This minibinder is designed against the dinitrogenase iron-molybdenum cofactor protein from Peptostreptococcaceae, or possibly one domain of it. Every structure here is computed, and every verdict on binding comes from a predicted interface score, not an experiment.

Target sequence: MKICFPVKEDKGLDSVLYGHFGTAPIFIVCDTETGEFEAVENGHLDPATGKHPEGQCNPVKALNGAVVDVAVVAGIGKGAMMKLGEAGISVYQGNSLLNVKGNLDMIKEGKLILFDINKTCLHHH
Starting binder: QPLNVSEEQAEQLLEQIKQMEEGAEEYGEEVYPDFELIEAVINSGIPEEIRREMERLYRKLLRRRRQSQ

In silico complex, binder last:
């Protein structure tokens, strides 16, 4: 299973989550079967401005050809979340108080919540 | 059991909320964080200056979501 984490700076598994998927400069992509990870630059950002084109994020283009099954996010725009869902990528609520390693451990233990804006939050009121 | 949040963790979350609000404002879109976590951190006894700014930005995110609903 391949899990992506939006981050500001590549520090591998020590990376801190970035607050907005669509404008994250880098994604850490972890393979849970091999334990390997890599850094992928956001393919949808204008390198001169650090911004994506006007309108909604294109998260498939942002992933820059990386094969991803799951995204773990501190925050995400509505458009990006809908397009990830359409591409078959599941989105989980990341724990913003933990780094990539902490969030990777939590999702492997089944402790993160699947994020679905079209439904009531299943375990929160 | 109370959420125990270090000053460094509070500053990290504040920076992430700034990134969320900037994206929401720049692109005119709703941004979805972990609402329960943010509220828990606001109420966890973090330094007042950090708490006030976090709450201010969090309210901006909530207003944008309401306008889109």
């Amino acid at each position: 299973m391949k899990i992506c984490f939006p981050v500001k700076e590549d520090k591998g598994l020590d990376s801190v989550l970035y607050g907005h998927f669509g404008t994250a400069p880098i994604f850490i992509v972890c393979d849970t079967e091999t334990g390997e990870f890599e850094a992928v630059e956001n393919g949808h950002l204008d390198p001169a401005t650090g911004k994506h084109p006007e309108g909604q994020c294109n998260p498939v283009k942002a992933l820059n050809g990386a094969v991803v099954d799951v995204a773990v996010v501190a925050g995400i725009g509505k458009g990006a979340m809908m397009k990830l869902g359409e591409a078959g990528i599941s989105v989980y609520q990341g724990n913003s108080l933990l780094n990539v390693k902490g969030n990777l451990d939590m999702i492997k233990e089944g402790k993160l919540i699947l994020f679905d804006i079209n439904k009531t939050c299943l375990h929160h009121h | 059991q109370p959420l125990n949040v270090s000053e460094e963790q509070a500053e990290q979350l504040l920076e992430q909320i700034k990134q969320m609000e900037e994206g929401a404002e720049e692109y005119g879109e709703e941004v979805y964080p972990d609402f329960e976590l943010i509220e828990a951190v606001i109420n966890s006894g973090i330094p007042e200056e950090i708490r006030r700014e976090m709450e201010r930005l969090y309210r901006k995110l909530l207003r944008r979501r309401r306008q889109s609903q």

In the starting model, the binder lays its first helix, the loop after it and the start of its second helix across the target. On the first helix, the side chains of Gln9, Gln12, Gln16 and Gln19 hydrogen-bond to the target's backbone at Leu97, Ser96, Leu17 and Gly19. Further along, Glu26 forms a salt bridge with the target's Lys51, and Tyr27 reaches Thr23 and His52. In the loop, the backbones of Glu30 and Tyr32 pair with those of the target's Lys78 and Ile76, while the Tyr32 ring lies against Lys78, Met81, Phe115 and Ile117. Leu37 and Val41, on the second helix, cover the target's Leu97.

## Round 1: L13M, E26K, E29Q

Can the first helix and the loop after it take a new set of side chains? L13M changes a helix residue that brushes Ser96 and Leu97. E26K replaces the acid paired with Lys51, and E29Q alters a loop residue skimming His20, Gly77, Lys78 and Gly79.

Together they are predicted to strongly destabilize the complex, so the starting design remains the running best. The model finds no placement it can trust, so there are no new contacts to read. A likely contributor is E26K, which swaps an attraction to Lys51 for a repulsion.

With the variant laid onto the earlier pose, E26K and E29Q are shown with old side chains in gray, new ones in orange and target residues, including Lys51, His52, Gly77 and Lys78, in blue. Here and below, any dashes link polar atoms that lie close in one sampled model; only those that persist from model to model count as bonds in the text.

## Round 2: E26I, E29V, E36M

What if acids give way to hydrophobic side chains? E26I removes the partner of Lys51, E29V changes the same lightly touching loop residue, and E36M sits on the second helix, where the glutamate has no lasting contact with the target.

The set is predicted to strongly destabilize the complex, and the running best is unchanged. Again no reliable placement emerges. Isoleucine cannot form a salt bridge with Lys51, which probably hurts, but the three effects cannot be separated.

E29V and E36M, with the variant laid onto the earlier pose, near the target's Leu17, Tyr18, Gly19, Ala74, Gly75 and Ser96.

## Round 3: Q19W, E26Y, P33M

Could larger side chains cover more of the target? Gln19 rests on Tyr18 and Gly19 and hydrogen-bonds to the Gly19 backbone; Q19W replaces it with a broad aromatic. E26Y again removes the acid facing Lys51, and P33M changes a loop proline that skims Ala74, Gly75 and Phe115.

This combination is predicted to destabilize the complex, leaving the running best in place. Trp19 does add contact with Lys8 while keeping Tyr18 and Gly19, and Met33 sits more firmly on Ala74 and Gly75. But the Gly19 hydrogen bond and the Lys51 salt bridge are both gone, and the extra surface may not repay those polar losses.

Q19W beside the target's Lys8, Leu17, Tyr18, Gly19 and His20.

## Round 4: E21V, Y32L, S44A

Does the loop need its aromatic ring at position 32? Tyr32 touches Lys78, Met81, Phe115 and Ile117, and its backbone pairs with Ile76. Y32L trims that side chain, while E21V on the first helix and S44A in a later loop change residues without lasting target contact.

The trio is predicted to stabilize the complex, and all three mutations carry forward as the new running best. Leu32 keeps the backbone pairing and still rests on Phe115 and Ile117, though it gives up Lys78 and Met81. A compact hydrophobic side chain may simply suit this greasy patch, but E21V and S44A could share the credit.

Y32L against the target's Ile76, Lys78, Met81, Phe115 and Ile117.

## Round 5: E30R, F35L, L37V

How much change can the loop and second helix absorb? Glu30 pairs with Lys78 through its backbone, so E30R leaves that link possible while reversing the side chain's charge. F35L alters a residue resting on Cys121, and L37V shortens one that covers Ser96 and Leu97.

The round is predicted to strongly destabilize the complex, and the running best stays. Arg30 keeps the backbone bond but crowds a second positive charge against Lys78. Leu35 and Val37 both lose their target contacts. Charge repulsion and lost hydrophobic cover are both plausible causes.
****
Output each line of the data exactly as it stands above.

## Response to this task
This minibinder is designed against the dinitrogenase iron-molybdenum cofactor protein from Peptostreptococcaceae, or possibly one domain of it. Every structure here is computed, and every verdict on binding comes from a predicted interface score, not an experiment.

Target sequence: MKICFPVKEDKGLDSVLYGHFGTAPIFIVCDTETGEFEAVENGHLDPATGKHPEGQCNPVKALNGAVVDVAVVAGIGKGAMMKLGEAGISVYQGNSLLNVKGNLDMIKEGKLILFDINKTCLHHH
Starting binder: QPLNVSEEQAEQLLEQIKQMEEGAEEYGEEVYPDFELIEAVINSGIPEEIRREMERLYRKLLRRRRQSQ

In silico complex, binder last:
């Protein structure tokens, strides 16, 4: 299973989550079967401005050809979340108080919540 | 059991909320964080200056979501 984490700076598994998927400069992509990870630059950002084109994020283009099954996010725009869902990528609520390693451990233990804006939050009121 | 949040963790979350609000404002879109976590951190006894700014930005995110609903 391949899990992506939006981050500001590549520090591998020590990376801190970035607050907005669509404008994250880098994604850490972890393979849970091999334990390997890599850094992928956001393919949808204008390198001169650090911004994506006007309108909604294109998260498939942002992933820059990386094969991803799951995204773990501190925050995400509505458009990006809908397009990830359409591409078959599941989105989980990341724990913003933990780094990539902490969030990777939590999702492997089944402790993160699947994020679905079209439904009531299943375990929160 | 109370959420125990270090000053460094509070500053990290504040920076992430700034990134969320900037994206929401720049692109005119709703941004979805972990609402329960943010509220828990606001109420966890973090330094007042950090708490006030976090709450201010969090309210901006909530207003944008309401306008889109």
């Amino acid at each position: 299973m391949k899990i992506c984490f939006p981050v500001k700076e590549d520090k591998g598994l020590d990376s801190v989550l970035y607050g907005h998927f669509g404008t994250a400069p880098i994604f850490i992509v972890c393979d849970t079967e091999t334990g390997e990870f890599e850094a992928v630059e956001n393919g949808h950002l204008d390198p001169a401005t650090g911004k994506h084109p006007e309108g909604q994020c294109n998260p498939v283009k942002a992933l820059n050809g990386a094969v991803v099954d799951v995204a773990v996010v501190a925050g995400i725009g509505k458009g990006a979340m809908m397009k990830l869902g359409e591409a078959g990528i599941s989105v989980y609520q990341g724990n913003s108080l933990l780094n990539v390693k902490g969030n990777l451990d939590m999702i492997k233990e089944g402790k993160l919540i699947l994020f679905d804006i079209n439904k009531t939050c299943l375990h929160h009121h | 059991q109370p959420l125990n949040v270090s000053e460094e963790q509070a500053e990290q979350l504040l920076e992430q909320i700034k990134q969320m609000e900037e994206g929401a404002e720049e692109y005119g879109e709703e941004v979805y964080p972990d609402f329960e976590l943010i509220e828990a951190v606001i109420n966890s006894g973090i330094p007042e200056e950090i708490r006030r700014e976090m709450e201010r930005l969090y309210r901006k995110l909530l207003r944008r979501r309401r306008q889109s609903q």

In the starting model, the binder lays its first helix, the loop after it and the start of its second helix across the target. On the first helix, the side chains of Gln9, Gln12, Gln16 and Gln19 hydrogen-bond to the target's backbone at Leu97, Ser96, Leu17 and Gly19. Further along, Glu26 forms a salt bridge with the target's Lys51, and Tyr27 reaches Thr23 and His52. In the loop, the backbones of Glu30 and Tyr32 pair with those of the target's Lys78 and Ile76, while the Tyr32 ring lies against Lys78, Met81, Phe115 and Ile117. Leu37 and Val41, on the second helix, cover the target's Leu97.

## Round 1: L13M, E26K, E29Q

Can the first helix and the loop after it take a new set of side chains? L13M changes a helix residue that brushes Ser96 and Leu97. E26K replaces the acid paired with Lys51, and E29Q alters a loop residue skimming His20, Gly77, Lys78 and Gly79.

Together they are predicted to strongly destabilize the complex, so the starting design remains the running best. The model finds no placement it can trust, so there are no new contacts to read. A likely contributor is E26K, which swaps an attraction to Lys51 for a repulsion.

With the variant laid onto the earlier pose, E26K and E29Q are shown with old side chains in gray, new ones in orange and target residues, including Lys51, His52, Gly77 and Lys78, in blue. Here and below, any dashes link polar atoms that lie close in one sampled model; only those that persist from model to model count as bonds in the text.

## Round 2: E26I, E29V, E36M

What if acids give way to hydrophobic side chains? E26I removes the partner of Lys51, E29V changes the same lightly touching loop residue, and E36M sits on the second helix, where the glutamate has no lasting contact with the target.

The set is predicted to strongly destabilize the complex, and the running best is unchanged. Again no reliable placement emerges. Isoleucine cannot form a salt bridge with Lys51, which probably hurts, but the three effects cannot be separated.

E29V and E36M, with the variant laid onto the earlier pose, near the target's Leu17, Tyr18, Gly19, Ala74, Gly75 and Ser96.

## Round 3: Q19W, E26Y, P33M

Could larger side chains cover more of the target? Gln19 rests on Tyr18 and Gly19 and hydrogen-bonds to the Gly19 backbone; Q19W replaces it with a broad aromatic. E26Y again removes the acid facing Lys51, and P33M changes a loop proline that skims Ala74, Gly75 and Phe115.

This combination is predicted to destabilize the complex, leaving the running best in place. Trp19 does add contact with Lys8 while keeping Tyr18 and Gly19, and Met33 sits more firmly on Ala74 and Gly75. But the Gly19 hydrogen bond and the Lys51 salt bridge are both gone, and the extra surface may not repay those polar losses.

Q19W beside the target's Lys8, Leu17, Tyr18, Gly19 and His20.

## Round 4: E21V, Y32L, S44A

Does the loop need its aromatic ring at position 32? Tyr32 touches Lys78, Met81, Phe115 and Ile117, and its backbone pairs with Ile76. Y32L trims that side chain, while E21V on the first helix and S44A in a later loop change residues without lasting target contact.

The trio is predicted to stabilize the complex, and all three mutations carry forward as the new running best. Leu32 keeps the backbone pairing and still rests on Phe115 and Ile117, though it gives up Lys78 and Met81. A compact hydrophobic side chain may simply suit this greasy patch, but E21V and S44A could share the credit.

Y32L against the target's Ile76, Lys78, Met81, Phe115 and Ile117.

## Round 5: E30R, F35L, L37V

How much change can the loop and second helix absorb? Glu30 pairs with Lys78 through its backbone, so E30R leaves that link possible while reversing the side chain's charge. F35L alters a residue resting on Cys121, and L37V shortens one that covers Ser96 and Leu97.

The round is predicted to strongly destabilize the complex, and the running best stays. Arg30 keeps the backbone bond but crowds a second positive charge against Lys78. Leu35 and Val37 both lose their target contacts. Charge repulsion and lost hydrophobic cover are both plausible causes.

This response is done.